↓

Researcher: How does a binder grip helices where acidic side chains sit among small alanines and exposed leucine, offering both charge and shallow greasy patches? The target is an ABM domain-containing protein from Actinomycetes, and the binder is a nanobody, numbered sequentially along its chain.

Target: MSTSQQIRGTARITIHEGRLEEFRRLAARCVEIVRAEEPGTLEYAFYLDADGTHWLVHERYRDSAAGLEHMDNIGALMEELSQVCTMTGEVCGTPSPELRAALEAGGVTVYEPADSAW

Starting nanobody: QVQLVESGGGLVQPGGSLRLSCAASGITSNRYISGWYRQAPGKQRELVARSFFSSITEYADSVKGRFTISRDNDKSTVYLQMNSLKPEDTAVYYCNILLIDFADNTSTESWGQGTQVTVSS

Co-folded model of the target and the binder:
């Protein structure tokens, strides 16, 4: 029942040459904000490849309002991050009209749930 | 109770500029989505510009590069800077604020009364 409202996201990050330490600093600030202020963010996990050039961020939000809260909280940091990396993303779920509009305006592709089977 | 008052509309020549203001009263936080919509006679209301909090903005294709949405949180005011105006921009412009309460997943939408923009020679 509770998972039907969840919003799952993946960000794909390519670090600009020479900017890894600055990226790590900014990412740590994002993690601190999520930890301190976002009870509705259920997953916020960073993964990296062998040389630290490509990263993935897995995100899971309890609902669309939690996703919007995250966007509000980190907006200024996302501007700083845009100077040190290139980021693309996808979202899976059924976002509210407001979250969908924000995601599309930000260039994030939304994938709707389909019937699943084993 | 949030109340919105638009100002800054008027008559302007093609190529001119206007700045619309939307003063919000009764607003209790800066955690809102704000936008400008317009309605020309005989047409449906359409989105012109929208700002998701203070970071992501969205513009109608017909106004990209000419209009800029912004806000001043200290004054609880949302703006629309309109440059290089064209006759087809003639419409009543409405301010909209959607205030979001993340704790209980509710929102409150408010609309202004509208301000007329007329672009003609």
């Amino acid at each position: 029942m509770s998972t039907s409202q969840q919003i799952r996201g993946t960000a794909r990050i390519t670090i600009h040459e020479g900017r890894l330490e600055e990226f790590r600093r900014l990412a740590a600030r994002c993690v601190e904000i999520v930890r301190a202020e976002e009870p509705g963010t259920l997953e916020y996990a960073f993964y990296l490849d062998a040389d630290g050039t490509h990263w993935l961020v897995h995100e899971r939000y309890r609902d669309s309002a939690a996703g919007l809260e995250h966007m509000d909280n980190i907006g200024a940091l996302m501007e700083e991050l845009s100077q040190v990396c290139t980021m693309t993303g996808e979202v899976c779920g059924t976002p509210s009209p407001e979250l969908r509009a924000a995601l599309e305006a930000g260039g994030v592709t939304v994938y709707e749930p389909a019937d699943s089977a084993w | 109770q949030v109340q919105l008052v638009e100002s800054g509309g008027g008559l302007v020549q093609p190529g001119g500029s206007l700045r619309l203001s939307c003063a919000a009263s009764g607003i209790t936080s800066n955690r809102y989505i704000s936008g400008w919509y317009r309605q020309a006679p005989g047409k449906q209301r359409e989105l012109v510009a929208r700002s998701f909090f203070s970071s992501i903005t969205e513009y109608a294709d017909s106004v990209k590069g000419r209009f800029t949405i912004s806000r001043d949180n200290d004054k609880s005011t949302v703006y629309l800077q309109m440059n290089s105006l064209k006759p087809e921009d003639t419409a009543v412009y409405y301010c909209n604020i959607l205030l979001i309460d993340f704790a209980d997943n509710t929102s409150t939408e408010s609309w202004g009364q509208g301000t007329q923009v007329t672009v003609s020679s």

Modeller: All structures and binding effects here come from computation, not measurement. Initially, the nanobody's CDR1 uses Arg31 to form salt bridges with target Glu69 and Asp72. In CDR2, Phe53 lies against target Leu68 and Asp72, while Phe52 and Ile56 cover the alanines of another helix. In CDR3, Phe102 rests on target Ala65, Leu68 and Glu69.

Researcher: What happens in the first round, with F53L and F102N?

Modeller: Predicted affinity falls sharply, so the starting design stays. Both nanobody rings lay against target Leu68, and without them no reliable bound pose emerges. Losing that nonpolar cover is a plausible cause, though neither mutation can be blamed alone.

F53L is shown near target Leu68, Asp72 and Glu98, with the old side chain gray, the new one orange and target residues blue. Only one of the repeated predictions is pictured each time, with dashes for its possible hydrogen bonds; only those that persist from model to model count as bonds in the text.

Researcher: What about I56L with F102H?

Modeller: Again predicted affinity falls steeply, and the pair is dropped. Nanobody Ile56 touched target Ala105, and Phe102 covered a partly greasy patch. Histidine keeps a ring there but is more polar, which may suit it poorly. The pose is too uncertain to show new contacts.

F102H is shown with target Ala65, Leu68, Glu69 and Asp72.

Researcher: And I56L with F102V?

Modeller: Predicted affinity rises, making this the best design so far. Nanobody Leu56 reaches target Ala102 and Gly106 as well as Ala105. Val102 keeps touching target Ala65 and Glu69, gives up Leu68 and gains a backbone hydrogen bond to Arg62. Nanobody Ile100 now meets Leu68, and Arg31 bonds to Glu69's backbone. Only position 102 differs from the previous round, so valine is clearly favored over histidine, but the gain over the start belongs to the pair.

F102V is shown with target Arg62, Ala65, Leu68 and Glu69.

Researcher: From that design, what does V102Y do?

↑

Exercise goal » Scan the listing above, and wherever a line holds the string "binder", copy that line.

Result of the task »
Researcher: How does a binder grip helices where acidic side chains sit among small alanines and exposed leucine, offering both charge and shallow greasy patches? The target is an ABM domain-containing protein from Actinomycetes, and the binder is a nanobody, numbered sequentially along its chain.
Co-folded model of the target and the binder:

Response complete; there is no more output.